**REQUIREMENT:** How many lines of the data hold the word "same"? State the number and nothing else.
**** EXERCISE DATA
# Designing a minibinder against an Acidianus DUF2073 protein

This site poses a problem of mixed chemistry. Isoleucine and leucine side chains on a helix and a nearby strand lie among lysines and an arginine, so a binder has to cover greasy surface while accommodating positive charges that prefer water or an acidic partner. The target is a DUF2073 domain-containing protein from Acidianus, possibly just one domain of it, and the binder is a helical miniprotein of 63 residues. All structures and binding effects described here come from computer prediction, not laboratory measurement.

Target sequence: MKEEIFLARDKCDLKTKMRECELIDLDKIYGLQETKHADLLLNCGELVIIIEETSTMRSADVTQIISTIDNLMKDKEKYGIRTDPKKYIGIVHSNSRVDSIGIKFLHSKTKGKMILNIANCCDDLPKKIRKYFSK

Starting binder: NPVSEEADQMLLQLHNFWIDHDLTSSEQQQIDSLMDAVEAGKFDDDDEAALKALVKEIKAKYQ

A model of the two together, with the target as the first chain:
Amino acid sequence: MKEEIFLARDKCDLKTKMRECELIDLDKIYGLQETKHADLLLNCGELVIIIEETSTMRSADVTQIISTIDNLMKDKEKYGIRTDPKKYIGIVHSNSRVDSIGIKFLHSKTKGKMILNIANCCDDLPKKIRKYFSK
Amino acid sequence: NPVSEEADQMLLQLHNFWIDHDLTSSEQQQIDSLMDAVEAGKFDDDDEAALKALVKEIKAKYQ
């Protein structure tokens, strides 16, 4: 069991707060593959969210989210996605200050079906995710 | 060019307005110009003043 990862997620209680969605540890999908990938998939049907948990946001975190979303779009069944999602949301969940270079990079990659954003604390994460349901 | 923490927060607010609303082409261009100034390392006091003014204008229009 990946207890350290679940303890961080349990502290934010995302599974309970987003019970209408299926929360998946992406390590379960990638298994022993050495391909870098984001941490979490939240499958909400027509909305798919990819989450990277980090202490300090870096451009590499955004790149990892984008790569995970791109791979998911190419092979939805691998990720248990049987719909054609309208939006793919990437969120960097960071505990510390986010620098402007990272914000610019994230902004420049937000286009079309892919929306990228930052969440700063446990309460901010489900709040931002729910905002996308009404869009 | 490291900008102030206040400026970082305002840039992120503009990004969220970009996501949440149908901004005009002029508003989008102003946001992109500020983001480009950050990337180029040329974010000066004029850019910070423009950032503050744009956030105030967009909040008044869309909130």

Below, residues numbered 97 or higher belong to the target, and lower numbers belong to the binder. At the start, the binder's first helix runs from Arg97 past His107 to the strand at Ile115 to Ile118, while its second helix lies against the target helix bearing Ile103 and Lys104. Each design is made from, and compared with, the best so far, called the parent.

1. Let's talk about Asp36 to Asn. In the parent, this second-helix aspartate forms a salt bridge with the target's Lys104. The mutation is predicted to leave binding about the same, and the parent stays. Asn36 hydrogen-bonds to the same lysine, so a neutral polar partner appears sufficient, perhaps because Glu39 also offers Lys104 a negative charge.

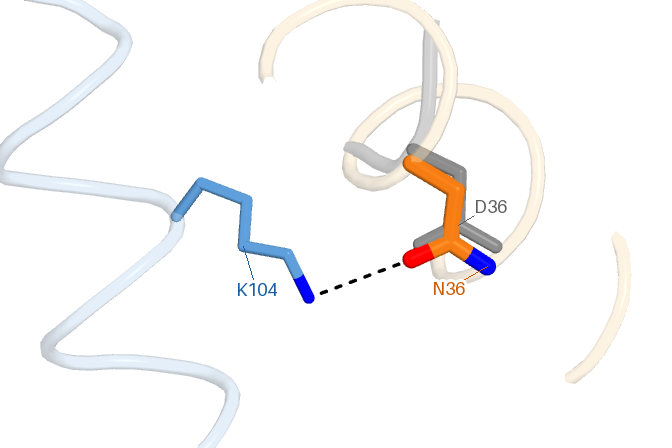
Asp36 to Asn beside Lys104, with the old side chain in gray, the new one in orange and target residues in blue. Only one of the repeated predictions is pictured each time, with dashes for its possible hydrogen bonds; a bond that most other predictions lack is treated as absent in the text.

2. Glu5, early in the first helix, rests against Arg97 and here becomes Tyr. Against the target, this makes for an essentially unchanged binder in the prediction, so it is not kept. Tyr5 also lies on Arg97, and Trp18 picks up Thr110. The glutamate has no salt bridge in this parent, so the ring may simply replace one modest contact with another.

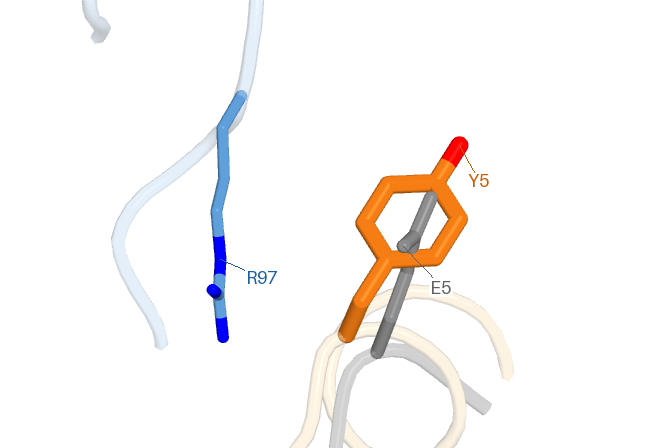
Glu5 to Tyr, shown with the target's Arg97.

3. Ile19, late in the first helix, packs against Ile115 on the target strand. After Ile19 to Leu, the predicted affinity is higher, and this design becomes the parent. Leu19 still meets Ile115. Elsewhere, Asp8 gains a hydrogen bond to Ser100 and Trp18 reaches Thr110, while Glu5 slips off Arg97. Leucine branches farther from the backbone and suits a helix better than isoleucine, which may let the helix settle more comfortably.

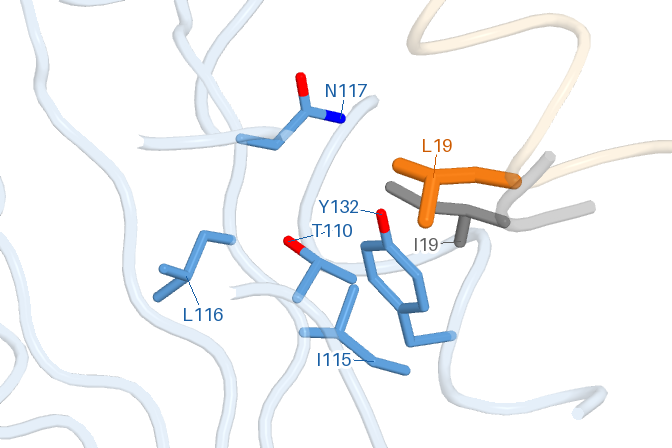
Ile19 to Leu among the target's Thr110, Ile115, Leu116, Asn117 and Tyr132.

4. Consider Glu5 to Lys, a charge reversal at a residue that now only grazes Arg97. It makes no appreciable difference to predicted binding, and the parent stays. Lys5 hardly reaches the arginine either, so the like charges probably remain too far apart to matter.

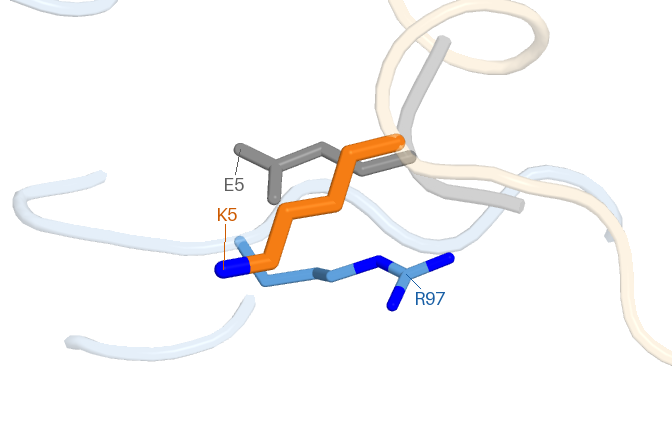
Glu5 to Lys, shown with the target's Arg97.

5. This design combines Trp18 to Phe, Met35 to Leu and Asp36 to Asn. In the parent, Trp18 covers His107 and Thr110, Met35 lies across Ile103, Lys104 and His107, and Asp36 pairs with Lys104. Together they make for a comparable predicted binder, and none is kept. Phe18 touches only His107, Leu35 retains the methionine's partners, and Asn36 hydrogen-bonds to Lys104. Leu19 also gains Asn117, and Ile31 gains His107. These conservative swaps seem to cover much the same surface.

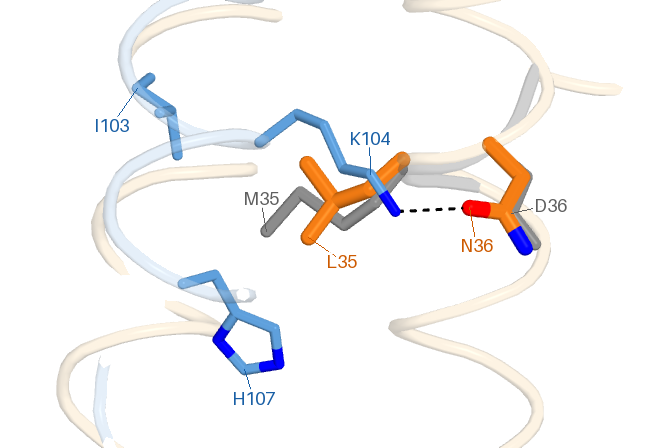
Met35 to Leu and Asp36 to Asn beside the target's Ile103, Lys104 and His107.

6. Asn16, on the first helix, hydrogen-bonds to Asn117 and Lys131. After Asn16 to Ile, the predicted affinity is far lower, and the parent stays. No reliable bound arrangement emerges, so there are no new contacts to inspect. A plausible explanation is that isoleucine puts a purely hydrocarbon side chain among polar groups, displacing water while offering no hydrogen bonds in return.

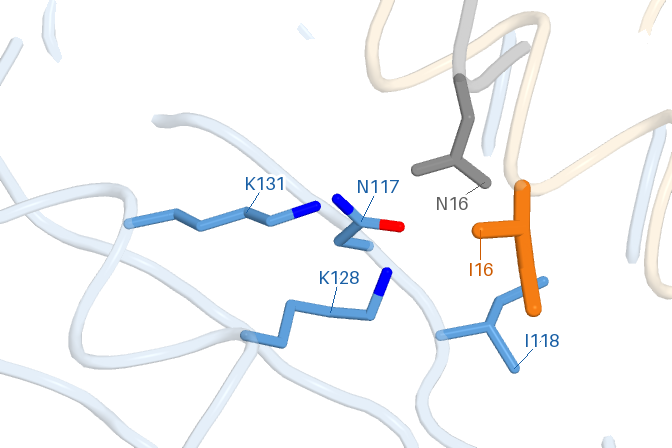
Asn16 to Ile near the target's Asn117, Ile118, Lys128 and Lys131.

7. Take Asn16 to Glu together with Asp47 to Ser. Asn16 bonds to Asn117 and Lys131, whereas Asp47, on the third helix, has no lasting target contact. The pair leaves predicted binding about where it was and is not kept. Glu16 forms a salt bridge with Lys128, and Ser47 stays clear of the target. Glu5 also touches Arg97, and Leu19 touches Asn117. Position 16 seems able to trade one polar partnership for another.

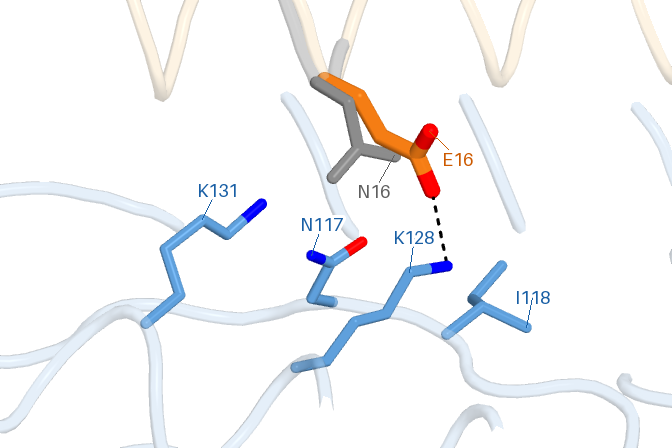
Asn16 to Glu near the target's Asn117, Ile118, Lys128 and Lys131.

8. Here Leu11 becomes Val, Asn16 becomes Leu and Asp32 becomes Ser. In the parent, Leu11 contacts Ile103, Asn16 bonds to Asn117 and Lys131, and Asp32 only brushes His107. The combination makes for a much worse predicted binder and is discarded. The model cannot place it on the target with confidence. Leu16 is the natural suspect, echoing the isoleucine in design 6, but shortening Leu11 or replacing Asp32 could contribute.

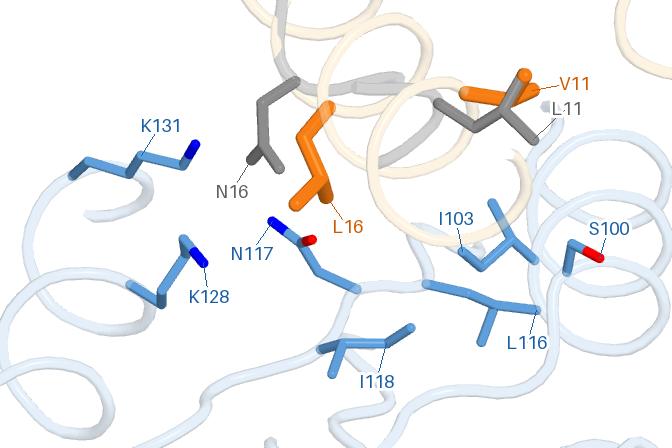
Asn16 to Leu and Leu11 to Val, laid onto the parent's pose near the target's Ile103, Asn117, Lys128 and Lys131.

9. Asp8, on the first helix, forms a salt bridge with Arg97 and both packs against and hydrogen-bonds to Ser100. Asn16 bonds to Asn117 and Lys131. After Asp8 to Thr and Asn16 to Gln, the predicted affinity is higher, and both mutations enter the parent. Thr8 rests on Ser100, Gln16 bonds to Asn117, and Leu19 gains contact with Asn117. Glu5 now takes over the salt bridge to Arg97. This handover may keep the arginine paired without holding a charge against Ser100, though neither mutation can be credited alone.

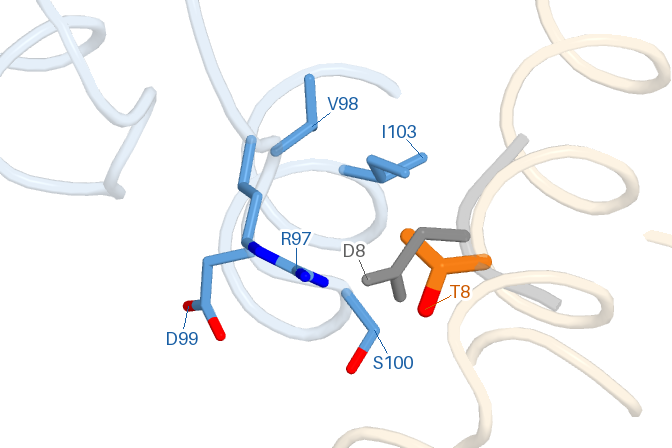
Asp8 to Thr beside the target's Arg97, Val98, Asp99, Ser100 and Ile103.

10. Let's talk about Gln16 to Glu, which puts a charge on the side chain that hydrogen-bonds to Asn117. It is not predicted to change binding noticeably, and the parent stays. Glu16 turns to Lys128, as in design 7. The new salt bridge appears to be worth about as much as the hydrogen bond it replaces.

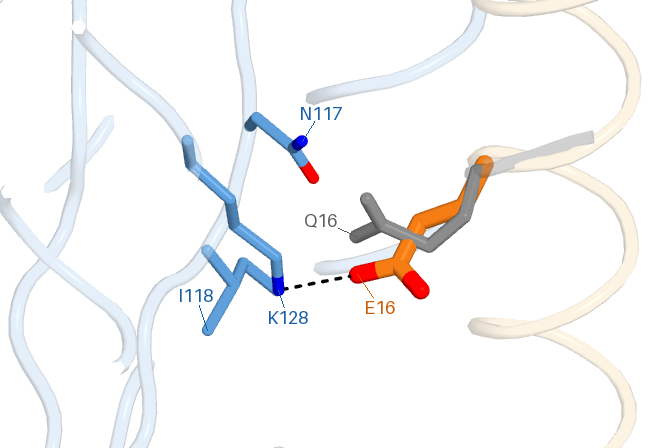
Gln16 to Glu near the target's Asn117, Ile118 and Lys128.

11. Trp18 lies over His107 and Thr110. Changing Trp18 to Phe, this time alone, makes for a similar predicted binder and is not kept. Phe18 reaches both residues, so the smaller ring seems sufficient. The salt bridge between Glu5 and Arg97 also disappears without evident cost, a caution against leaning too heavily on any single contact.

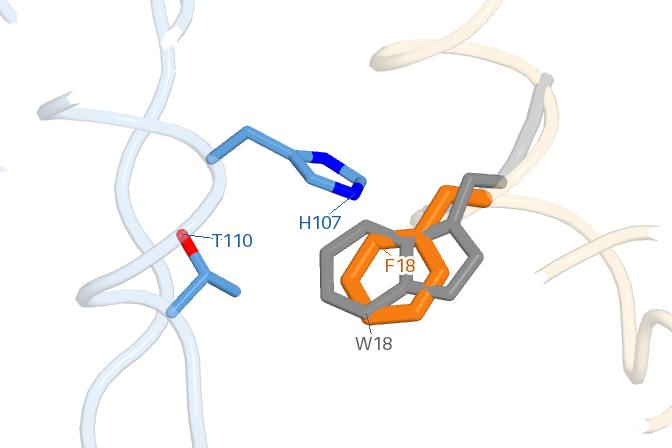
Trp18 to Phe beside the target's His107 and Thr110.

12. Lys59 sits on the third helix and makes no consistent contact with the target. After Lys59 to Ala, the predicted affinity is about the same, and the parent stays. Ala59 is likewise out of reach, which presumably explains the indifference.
********
**TASK OUTPUT:** 3